*** Opening Data records ***

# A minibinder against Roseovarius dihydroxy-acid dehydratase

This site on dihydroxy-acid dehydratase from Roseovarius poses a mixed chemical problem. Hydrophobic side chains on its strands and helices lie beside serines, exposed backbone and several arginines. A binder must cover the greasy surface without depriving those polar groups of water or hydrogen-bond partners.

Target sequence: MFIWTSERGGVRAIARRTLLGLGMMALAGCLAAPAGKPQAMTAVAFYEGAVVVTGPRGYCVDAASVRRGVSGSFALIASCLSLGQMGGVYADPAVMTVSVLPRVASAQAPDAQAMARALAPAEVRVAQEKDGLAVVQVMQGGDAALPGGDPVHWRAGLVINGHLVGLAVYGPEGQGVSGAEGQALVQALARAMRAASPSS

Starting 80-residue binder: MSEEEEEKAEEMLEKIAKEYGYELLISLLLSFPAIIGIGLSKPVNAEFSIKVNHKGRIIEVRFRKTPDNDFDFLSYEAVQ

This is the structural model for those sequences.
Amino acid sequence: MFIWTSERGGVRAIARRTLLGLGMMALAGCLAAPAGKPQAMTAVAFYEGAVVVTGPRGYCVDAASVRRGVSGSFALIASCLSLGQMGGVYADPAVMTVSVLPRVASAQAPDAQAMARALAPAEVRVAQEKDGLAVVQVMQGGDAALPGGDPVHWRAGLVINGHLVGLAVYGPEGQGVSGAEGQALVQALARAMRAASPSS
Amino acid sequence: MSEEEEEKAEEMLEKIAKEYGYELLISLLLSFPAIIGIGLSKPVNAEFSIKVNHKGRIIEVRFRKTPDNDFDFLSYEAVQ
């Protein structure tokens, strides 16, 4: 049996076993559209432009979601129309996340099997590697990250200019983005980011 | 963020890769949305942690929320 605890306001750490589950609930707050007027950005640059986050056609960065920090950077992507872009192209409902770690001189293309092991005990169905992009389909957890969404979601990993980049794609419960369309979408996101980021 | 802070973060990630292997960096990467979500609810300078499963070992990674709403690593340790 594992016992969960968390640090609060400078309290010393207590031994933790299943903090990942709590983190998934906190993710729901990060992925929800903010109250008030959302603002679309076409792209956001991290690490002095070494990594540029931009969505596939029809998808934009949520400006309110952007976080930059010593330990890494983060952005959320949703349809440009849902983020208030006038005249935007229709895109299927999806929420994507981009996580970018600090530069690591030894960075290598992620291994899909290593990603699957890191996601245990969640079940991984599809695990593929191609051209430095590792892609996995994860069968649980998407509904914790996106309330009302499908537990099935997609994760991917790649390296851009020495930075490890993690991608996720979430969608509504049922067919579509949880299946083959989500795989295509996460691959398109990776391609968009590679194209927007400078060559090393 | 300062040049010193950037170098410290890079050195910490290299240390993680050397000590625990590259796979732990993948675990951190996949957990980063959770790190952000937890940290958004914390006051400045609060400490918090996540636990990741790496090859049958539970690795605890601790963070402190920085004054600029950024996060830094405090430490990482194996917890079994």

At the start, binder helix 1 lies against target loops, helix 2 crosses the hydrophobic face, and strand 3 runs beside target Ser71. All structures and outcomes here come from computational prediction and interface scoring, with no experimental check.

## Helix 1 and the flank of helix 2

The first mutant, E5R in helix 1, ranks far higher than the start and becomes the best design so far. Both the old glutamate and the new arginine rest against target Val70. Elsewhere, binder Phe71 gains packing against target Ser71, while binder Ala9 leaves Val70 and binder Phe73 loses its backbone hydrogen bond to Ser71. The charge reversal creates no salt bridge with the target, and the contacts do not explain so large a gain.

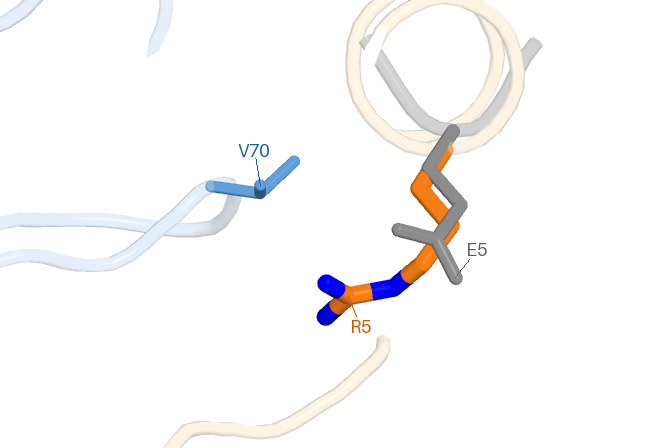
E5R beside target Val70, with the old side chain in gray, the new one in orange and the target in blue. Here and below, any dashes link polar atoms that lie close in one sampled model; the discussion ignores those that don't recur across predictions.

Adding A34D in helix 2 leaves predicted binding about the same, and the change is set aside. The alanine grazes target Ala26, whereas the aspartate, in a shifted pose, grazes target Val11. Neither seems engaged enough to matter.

*** Closing Data records ***

- **Work instruction**: What is the number of lines in these entries that hold "acid"? Reply with the figure alone.

- **Output of the task**: 4